Alerts

EPA Publishes MATS Finding, Future Challenges Likely

April 26, 2016

Responding to a Supreme Court mandate, the Environmental Protection Agency (“EPA” or “the Agency”) yesterday published a final supplemental finding that it is necessary and appropriate to regulate hazardous air pollutants emitted from coal- and oil-fired power plants under Section 112 of the Clean Air Act. 81 Fed. Reg. 24,420.

The finding was necessitated by a June 29, 2015 Supreme Court ruling that overturned a 2000 determination by the EPA that it was appropriate and necessary to regulate air toxics, including mercury, from these sources. Michigan v. EPA, 135 S. Ct. 2699 (2015). That determination led the EPA to adopt standards regulating air toxics emissions from power plants, known as the mercury and air toxics (“MATS”) rule, in 2012.

The Supreme Court found the EPA was required to consider costs when making its 2000 determination under CAA § 112(n)(1)(A) that regulations were appropriate, a position the EPA initially rejected in making its determination. The Court remanded the rule to the D.C. Circuit, which elected not to vacate the rule while the EPA addressed its flaws. Accordingly, the MATS rule has remained in effect pending the EPA’s new determination. Notwithstanding, the EPA’s latest determination is likely to face further challenges based on the methodology employed by the Agency and its reliance on co-benefits associated with reductions from pollutants not directly regulated by the rule in this analysis.
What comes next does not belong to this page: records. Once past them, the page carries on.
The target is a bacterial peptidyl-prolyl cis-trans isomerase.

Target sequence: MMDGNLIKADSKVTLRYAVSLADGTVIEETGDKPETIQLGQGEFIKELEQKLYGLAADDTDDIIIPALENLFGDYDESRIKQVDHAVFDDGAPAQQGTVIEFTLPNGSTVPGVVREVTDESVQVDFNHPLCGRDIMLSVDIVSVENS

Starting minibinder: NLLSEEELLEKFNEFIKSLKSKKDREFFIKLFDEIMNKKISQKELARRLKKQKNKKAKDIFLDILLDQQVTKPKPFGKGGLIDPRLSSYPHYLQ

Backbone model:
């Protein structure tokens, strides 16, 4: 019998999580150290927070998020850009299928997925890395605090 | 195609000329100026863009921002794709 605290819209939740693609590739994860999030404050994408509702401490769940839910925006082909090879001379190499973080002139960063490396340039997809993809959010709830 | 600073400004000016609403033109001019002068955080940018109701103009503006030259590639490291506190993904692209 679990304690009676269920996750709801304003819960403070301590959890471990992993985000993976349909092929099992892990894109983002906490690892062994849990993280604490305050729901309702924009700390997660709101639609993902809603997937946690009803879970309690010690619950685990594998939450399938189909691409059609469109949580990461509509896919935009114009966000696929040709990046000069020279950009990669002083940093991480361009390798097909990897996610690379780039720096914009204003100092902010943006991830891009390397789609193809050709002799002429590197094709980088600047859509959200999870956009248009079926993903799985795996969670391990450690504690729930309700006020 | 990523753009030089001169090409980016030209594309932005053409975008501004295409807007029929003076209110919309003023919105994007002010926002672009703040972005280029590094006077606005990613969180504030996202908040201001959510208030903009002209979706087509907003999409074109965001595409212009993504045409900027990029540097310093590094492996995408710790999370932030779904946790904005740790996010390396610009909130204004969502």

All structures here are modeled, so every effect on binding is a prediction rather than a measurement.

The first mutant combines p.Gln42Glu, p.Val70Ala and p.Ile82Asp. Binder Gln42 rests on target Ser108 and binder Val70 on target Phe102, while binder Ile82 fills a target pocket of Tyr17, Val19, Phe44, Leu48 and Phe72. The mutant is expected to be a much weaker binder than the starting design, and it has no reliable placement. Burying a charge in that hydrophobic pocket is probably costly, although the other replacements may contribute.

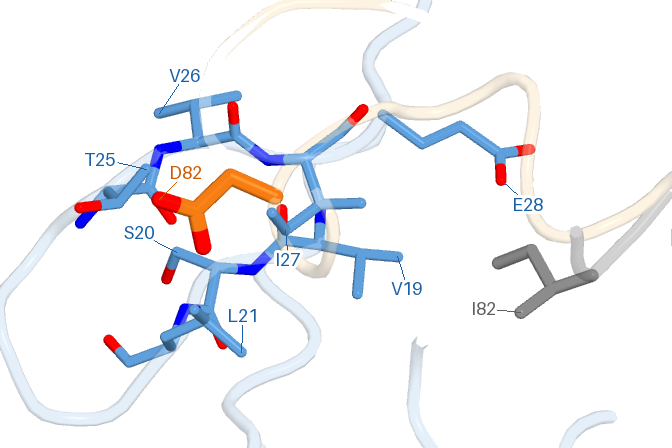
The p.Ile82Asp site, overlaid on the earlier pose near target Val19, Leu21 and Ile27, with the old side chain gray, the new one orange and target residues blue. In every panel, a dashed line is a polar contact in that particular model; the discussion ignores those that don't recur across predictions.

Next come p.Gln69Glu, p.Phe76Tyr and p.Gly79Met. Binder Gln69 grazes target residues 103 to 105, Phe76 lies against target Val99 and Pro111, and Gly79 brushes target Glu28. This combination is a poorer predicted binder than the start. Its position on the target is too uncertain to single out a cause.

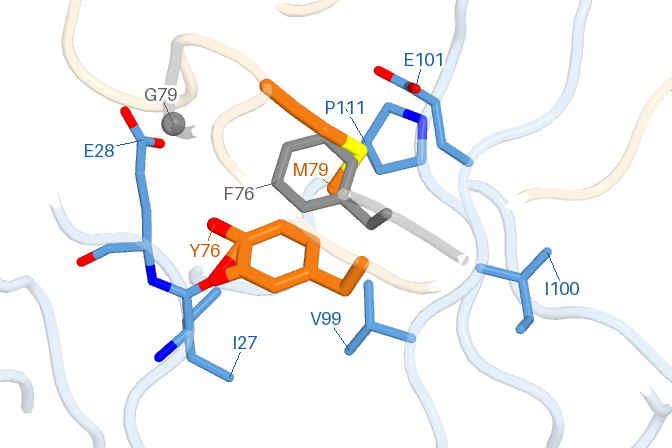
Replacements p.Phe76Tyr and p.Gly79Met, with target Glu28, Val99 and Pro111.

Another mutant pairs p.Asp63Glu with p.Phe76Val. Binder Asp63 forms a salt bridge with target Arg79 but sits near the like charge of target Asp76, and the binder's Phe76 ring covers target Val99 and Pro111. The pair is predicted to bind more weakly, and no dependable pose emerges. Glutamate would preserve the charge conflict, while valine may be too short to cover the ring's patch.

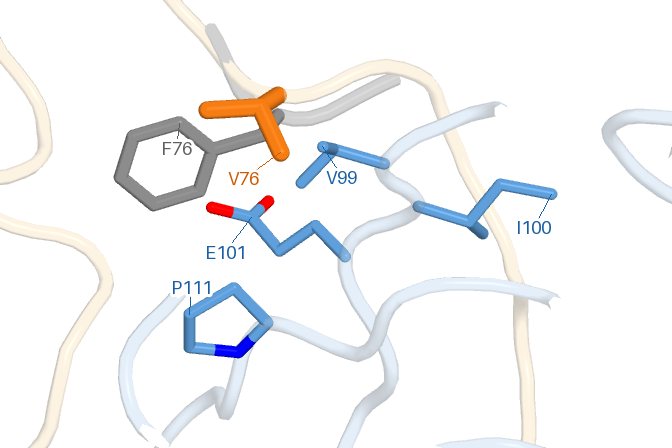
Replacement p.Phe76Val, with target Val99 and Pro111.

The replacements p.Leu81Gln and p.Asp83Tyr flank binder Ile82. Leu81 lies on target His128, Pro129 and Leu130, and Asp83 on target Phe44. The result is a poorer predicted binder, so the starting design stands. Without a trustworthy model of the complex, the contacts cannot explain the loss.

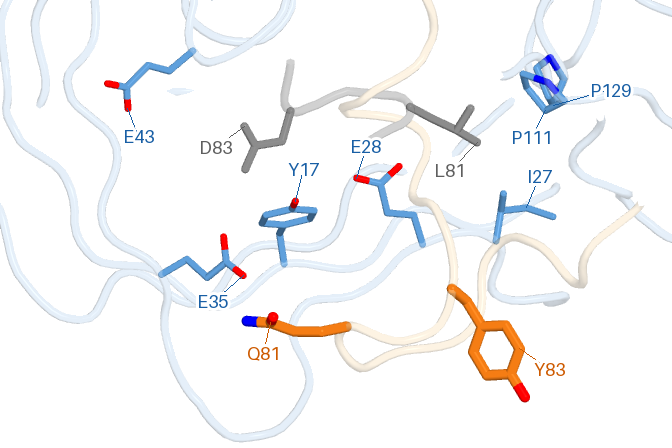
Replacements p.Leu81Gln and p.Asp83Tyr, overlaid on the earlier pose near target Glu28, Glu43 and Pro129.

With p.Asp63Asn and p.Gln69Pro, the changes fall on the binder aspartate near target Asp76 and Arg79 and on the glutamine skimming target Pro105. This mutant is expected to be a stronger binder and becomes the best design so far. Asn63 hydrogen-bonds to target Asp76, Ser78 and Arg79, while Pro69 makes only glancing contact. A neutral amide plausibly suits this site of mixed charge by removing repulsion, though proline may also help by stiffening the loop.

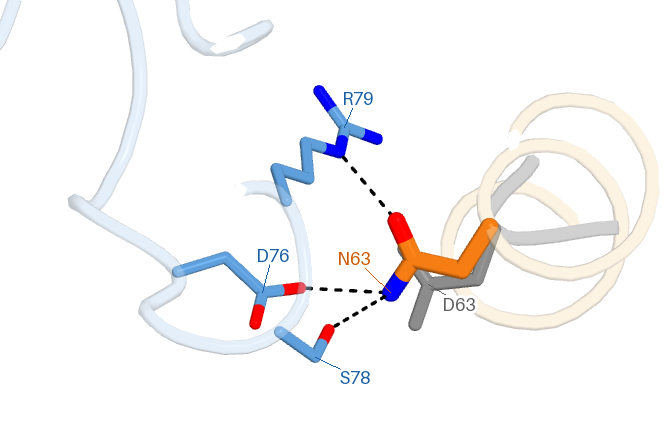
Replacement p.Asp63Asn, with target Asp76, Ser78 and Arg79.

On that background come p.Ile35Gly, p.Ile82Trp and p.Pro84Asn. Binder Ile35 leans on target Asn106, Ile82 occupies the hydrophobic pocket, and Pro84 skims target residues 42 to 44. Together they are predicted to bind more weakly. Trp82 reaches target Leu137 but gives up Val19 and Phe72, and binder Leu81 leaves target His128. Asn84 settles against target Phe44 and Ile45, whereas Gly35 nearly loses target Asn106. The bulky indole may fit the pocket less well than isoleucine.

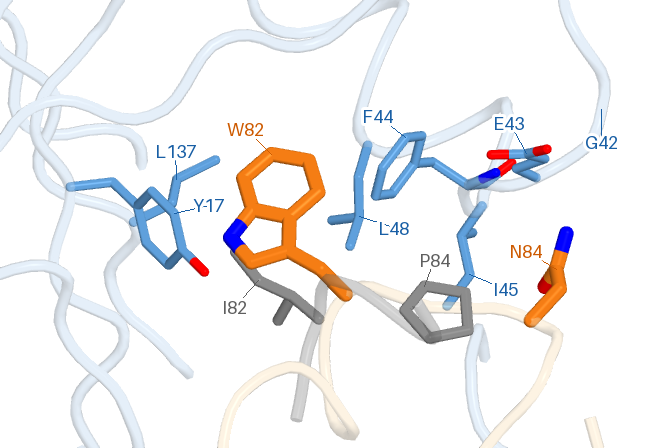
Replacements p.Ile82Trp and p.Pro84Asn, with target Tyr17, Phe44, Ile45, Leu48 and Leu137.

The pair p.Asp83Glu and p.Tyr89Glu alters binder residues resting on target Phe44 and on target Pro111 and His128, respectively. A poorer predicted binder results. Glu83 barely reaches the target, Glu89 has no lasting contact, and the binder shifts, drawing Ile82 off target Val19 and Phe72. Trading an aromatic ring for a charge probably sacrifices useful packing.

The EPA’s decision tends to underscore arguments raised by state and industry groups in petitions requesting that the Supreme Court stay to the Agency’s Clean Power Plan, which the Court granted February 9. Petitioners argued that notwithstanding the Supreme Court’s ruling in Michigan v. EPA, the Agency acted as though the MATS rule was a fait accompli requiring no need to revisit the regulation.

Potential petitioners have sixty (60) days to challenge the EPA’s supplemental determination under the Clean Air Act.